Of all the lines below, output only those starting at the one with "Should the F102L" and ending at the one with "Prediction: Yes, worse.", both ends included, exactly as written.
(Material provided Opens)
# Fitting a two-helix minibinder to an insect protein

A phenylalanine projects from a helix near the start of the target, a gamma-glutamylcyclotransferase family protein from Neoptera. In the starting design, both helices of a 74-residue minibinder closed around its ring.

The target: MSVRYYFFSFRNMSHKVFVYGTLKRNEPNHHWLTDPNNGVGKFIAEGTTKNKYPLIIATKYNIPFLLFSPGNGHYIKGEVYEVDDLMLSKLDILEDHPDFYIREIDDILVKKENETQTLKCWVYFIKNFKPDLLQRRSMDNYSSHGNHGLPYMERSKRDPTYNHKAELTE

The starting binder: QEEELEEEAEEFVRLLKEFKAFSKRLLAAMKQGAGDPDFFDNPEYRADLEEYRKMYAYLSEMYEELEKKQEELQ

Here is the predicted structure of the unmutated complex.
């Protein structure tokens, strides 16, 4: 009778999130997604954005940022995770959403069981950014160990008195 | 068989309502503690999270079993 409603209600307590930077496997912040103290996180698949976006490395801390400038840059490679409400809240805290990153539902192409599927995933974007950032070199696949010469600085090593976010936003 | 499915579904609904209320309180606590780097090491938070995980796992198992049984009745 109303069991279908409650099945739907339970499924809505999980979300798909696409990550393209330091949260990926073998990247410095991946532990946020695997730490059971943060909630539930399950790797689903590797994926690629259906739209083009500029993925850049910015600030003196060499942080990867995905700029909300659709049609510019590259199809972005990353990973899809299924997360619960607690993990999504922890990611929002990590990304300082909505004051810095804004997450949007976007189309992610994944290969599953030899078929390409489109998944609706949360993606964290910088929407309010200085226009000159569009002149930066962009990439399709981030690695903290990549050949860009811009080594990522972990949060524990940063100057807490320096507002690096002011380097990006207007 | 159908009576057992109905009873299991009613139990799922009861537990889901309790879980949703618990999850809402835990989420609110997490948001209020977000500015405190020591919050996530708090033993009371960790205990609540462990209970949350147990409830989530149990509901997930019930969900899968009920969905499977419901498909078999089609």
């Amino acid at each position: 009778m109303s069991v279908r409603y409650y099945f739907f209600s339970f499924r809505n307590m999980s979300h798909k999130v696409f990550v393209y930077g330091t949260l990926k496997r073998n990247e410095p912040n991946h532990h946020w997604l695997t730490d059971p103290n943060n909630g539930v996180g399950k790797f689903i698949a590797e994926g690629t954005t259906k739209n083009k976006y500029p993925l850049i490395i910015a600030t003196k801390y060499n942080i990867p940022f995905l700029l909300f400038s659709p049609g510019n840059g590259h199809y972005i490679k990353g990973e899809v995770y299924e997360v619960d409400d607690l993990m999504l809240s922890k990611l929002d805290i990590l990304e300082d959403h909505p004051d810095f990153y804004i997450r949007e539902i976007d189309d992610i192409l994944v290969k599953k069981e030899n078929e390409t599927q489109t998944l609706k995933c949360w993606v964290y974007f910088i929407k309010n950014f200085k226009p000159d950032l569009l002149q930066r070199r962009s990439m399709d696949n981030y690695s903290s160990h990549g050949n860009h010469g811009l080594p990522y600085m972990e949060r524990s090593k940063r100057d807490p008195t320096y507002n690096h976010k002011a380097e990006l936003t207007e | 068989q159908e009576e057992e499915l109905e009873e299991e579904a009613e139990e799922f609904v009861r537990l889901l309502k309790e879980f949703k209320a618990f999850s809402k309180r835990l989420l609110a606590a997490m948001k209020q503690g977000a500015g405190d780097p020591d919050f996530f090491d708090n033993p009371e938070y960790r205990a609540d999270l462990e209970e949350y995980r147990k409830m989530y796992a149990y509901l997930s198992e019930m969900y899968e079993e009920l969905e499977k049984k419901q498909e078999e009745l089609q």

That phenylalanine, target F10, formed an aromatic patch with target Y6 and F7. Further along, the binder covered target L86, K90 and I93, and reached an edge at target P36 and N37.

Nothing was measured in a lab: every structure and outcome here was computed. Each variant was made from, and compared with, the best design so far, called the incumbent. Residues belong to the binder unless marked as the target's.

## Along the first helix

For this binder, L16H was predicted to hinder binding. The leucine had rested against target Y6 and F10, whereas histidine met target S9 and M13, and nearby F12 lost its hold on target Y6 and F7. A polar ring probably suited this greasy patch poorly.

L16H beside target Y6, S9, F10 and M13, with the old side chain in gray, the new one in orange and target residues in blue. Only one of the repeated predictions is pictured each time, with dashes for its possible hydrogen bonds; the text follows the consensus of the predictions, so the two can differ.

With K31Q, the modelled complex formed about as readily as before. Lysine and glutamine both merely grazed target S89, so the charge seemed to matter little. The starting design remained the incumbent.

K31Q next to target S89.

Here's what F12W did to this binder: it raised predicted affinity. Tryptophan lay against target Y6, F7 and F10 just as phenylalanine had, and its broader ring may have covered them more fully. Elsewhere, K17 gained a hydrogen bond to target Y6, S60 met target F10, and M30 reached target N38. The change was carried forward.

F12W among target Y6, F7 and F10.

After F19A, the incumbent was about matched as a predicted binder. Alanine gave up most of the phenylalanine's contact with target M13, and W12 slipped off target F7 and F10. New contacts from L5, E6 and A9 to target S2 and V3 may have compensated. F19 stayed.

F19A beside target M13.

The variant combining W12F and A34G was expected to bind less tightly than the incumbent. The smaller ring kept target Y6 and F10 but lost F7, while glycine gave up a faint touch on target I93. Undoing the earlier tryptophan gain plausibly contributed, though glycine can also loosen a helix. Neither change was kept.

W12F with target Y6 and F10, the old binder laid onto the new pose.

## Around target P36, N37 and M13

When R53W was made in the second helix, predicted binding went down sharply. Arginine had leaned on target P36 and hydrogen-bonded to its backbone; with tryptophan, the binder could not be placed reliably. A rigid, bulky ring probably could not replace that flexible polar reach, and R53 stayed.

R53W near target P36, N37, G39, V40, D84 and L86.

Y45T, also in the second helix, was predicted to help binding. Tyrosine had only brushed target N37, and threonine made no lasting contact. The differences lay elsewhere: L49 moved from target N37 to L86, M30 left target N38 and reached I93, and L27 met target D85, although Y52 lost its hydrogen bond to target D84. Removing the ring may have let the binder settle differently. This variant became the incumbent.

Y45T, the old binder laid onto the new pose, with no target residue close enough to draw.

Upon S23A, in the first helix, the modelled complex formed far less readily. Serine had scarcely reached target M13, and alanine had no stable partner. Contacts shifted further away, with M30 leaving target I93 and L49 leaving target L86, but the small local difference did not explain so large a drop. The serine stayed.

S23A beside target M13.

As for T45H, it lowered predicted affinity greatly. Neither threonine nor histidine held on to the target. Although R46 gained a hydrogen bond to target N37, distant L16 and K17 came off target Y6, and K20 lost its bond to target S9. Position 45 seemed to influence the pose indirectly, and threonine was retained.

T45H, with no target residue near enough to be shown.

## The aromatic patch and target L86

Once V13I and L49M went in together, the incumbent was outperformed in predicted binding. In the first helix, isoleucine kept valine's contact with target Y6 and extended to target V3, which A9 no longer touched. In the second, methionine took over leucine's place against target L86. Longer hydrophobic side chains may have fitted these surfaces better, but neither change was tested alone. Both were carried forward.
(Material provided Closes)
(Material provided Opens)
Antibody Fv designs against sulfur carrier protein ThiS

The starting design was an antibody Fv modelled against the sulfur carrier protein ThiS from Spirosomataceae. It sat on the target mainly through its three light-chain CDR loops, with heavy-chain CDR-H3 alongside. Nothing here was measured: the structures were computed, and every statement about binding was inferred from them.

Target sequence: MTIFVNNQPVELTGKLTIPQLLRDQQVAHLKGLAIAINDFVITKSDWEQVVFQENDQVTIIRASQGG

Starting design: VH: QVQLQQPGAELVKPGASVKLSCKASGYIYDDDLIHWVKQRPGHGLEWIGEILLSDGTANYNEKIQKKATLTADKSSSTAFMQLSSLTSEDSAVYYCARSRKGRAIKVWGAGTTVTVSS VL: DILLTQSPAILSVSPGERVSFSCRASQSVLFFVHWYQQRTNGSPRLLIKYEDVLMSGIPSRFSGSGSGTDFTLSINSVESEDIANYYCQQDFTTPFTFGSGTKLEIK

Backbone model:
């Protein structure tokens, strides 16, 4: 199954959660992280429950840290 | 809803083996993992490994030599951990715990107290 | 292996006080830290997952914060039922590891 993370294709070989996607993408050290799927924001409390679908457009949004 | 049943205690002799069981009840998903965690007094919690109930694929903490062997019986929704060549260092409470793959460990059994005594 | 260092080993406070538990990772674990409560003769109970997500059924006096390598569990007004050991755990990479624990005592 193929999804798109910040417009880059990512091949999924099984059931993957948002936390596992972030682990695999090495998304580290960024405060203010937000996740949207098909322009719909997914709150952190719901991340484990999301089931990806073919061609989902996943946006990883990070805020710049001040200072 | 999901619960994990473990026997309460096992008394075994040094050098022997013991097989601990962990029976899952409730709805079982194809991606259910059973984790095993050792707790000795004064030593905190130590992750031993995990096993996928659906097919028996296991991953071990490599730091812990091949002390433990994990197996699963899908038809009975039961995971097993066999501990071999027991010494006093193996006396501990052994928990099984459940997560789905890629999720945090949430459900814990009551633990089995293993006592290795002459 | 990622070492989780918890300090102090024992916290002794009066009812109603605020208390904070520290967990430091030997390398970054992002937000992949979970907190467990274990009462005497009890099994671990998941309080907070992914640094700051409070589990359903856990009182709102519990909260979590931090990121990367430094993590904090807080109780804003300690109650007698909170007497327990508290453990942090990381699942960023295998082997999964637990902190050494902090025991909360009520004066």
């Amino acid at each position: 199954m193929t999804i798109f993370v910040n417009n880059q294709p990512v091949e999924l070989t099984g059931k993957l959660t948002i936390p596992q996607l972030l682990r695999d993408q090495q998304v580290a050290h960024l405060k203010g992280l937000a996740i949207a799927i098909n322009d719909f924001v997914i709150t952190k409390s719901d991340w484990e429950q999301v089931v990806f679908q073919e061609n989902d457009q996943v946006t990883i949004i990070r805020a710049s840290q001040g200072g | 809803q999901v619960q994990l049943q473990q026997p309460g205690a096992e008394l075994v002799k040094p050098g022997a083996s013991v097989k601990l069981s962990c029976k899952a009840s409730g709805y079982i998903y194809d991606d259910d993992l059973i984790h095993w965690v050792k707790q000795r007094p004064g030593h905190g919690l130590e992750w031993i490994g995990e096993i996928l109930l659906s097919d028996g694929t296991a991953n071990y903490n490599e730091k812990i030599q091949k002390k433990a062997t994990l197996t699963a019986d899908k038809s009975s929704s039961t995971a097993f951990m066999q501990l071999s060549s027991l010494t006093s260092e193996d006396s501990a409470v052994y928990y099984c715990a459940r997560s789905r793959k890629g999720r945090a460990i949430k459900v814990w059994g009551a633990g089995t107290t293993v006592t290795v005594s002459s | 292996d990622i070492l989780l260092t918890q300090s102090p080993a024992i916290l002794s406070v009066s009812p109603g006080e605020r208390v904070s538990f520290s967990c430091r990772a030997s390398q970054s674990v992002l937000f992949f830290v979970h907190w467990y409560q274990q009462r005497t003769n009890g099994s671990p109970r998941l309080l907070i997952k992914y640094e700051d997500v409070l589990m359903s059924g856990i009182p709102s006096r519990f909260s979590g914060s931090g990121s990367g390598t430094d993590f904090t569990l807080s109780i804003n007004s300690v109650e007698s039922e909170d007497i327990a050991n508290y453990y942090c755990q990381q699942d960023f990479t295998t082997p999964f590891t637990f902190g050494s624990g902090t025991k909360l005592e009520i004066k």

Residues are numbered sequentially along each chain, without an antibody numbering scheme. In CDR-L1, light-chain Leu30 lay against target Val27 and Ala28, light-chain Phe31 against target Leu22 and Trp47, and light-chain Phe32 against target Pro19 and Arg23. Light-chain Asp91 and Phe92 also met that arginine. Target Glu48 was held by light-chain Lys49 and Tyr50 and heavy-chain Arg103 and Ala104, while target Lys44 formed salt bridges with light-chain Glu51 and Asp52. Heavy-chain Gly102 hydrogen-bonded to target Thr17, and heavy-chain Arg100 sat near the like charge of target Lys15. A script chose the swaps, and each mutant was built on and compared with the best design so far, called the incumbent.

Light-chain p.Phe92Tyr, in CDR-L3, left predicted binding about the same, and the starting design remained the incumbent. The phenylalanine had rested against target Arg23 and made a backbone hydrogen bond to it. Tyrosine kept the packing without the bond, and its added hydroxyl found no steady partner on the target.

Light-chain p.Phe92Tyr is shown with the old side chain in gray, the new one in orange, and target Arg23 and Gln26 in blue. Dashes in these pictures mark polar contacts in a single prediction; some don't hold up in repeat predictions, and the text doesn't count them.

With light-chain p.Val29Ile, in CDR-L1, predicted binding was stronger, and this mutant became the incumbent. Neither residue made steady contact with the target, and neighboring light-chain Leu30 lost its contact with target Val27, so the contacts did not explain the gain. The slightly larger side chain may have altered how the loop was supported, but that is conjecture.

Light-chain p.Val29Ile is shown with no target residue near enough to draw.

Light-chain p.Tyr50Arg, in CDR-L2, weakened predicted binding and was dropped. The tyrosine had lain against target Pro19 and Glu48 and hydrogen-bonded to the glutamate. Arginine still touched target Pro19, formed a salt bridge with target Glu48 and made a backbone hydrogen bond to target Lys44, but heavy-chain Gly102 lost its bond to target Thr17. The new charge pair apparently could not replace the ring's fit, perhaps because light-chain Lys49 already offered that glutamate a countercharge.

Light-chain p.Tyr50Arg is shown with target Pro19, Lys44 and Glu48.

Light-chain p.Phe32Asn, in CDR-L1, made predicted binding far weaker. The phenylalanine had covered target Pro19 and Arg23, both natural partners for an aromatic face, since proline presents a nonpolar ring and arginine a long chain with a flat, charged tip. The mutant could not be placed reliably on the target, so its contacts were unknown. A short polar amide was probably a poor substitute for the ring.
(Material provided Closes)
(Material provided Opens)
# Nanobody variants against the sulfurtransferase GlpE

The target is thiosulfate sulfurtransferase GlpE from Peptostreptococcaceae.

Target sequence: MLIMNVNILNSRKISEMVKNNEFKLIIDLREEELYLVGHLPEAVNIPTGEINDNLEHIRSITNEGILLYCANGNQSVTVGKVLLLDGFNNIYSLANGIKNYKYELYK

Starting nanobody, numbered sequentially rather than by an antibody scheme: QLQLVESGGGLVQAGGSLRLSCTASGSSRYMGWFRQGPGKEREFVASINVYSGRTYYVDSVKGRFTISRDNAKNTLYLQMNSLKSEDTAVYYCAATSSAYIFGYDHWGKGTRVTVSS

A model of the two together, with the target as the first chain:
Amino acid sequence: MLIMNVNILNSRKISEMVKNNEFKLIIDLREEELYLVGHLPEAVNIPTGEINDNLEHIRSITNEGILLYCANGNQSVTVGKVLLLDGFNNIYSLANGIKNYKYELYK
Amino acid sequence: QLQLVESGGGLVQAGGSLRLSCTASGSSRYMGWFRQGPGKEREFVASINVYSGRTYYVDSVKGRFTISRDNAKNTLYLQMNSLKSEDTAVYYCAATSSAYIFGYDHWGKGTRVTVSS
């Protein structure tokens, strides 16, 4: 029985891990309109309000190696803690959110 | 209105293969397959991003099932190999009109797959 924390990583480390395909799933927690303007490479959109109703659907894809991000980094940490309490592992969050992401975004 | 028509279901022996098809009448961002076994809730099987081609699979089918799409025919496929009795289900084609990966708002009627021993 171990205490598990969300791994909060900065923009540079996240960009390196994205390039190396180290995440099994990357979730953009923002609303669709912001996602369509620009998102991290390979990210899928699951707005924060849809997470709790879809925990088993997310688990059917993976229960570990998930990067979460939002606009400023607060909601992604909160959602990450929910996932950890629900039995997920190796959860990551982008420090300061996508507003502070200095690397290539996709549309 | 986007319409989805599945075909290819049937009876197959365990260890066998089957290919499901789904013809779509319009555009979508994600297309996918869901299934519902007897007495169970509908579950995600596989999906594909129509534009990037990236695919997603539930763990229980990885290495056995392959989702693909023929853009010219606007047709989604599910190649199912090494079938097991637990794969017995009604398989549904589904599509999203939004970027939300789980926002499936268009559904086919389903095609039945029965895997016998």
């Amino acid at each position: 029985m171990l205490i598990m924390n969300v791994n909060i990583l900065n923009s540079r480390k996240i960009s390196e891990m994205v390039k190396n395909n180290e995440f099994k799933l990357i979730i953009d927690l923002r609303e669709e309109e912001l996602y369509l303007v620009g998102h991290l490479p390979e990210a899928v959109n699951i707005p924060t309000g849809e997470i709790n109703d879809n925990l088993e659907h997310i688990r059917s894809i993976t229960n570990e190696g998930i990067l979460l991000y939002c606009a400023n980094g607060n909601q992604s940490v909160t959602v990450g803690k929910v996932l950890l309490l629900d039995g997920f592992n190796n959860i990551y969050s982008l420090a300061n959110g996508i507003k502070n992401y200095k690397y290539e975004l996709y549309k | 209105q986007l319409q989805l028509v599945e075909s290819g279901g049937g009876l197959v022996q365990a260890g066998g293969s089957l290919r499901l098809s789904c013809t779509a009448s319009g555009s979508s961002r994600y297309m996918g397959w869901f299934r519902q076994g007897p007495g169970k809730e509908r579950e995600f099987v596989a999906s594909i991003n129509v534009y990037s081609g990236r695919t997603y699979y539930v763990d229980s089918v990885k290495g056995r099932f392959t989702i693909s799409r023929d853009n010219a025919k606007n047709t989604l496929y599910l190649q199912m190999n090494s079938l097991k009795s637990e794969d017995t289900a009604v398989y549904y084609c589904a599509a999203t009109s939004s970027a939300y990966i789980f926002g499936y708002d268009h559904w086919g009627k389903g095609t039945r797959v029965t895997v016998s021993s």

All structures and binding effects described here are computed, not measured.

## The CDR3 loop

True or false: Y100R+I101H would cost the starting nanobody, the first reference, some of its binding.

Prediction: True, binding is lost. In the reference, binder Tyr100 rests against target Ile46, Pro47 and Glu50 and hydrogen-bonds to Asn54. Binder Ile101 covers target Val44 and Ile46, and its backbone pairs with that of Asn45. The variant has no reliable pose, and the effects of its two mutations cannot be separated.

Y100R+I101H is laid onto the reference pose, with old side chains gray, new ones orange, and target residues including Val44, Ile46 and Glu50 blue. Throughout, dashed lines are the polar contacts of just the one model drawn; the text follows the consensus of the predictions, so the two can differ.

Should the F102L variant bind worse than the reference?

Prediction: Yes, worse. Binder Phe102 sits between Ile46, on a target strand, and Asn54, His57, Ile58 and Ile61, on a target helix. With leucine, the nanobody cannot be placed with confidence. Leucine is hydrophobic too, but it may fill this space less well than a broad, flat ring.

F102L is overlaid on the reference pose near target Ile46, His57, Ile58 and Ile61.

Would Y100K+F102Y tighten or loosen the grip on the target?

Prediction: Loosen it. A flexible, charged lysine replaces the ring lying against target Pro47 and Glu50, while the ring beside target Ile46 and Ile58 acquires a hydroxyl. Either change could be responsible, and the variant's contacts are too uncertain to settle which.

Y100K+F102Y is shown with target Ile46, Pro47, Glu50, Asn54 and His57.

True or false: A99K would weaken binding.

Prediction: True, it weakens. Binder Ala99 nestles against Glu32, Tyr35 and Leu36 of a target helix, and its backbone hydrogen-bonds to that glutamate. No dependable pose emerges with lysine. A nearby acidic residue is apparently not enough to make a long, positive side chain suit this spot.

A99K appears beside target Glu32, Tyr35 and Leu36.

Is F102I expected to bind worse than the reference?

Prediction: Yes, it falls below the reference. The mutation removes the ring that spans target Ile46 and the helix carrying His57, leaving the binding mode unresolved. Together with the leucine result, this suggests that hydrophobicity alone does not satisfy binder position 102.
(Material provided Closes)
- Solution to this exercise
Should the F102L variant bind worse than the reference?

Prediction: Yes, worse. Binder Phe102 sits between Ile46, on a target strand, and Asn54, His57, Ile58 and Ile61, on a target helix. With leucine, the nanobody cannot be placed with confidence. Leucine is hydrophobic too, but it may fill this space less well than a broad, flat ring.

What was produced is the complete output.